Material for the task ::
★ ★ ★ ★ ★

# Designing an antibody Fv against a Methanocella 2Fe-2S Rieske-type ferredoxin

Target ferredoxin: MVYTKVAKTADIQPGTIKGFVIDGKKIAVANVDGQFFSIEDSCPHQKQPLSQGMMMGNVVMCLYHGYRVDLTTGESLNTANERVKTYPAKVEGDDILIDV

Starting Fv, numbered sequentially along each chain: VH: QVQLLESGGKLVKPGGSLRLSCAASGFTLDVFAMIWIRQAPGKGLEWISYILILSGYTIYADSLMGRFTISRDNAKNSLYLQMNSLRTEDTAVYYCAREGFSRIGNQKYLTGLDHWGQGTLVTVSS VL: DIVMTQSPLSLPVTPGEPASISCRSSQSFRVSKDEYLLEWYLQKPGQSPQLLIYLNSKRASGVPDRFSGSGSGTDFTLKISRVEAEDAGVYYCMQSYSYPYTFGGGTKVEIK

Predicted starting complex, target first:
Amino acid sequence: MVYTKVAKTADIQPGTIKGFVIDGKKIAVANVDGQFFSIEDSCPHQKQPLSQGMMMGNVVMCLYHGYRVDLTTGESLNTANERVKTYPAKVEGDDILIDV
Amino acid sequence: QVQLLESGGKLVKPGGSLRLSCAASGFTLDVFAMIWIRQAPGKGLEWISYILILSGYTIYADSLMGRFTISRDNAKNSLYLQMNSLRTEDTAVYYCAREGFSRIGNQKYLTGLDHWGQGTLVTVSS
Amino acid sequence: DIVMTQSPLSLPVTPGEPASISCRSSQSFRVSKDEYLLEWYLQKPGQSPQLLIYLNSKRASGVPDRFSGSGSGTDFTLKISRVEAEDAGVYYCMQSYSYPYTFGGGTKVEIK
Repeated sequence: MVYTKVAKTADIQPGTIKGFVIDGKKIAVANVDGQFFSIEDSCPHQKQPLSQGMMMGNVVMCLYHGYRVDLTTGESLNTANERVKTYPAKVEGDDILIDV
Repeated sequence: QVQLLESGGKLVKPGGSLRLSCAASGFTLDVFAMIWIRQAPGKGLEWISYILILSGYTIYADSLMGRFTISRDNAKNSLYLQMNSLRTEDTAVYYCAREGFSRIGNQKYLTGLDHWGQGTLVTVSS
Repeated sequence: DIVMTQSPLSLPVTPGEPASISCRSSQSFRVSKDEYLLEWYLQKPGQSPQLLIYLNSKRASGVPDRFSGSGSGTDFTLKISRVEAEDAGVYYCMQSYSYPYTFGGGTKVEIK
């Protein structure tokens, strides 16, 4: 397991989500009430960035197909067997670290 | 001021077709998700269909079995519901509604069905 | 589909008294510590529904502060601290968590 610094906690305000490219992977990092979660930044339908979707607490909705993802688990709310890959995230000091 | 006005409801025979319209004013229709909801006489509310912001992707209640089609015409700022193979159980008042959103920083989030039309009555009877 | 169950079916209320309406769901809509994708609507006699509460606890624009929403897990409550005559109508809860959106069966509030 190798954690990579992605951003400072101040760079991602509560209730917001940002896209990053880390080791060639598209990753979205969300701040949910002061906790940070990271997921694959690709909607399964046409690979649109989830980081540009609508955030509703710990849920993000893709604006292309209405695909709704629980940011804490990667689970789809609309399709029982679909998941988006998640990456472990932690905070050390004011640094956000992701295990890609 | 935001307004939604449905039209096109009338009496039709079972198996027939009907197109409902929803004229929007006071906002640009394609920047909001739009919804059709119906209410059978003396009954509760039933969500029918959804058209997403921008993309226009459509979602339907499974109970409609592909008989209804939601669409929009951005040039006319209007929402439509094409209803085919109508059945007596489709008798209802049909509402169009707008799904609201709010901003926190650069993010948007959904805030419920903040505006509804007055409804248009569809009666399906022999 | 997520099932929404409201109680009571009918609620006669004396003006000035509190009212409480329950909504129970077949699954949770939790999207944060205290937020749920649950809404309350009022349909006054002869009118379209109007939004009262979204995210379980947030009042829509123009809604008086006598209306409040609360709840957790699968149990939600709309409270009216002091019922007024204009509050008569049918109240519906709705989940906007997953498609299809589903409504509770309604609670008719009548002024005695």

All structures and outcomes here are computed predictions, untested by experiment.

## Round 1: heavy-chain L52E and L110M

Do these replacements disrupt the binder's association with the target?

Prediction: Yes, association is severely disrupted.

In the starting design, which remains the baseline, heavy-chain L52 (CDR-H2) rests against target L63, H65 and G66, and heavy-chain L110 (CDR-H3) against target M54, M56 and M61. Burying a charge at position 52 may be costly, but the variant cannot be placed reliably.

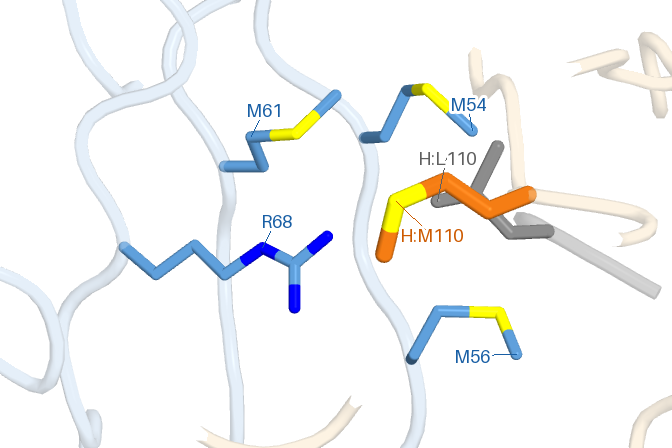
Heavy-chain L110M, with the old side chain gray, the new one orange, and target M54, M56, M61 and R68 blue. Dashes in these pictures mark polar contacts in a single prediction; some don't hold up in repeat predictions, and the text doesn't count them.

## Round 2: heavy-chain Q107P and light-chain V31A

★ ★ ★ ★ ★

Directions :: Would you please copy every line in the data that contains the word "DIVMTQSPLSLPVTPGEPASISCRSSQSFRVSKDEYLLEWYLQKPGQSPQLLIYLNSKRASGVPDRFSGSGSGTDFTLKISRVEAEDAGVYYCMQSYSYPYTFGGGTKVEIK"?

Solved exercise ::
Starting Fv, numbered sequentially along each chain: VH: QVQLLESGGKLVKPGGSLRLSCAASGFTLDVFAMIWIRQAPGKGLEWISYILILSGYTIYADSLMGRFTISRDNAKNSLYLQMNSLRTEDTAVYYCAREGFSRIGNQKYLTGLDHWGQGTLVTVSS VL: DIVMTQSPLSLPVTPGEPASISCRSSQSFRVSKDEYLLEWYLQKPGQSPQLLIYLNSKRASGVPDRFSGSGSGTDFTLKISRVEAEDAGVYYCMQSYSYPYTFGGGTKVEIK
Amino acid sequence: DIVMTQSPLSLPVTPGEPASISCRSSQSFRVSKDEYLLEWYLQKPGQSPQLLIYLNSKRASGVPDRFSGSGSGTDFTLKISRVEAEDAGVYYCMQSYSYPYTFGGGTKVEIK
Repeated sequence: DIVMTQSPLSLPVTPGEPASISCRSSQSFRVSKDEYLLEWYLQKPGQSPQLLIYLNSKRASGVPDRFSGSGSGTDFTLKISRVEAEDAGVYYCMQSYSYPYTFGGGTKVEIK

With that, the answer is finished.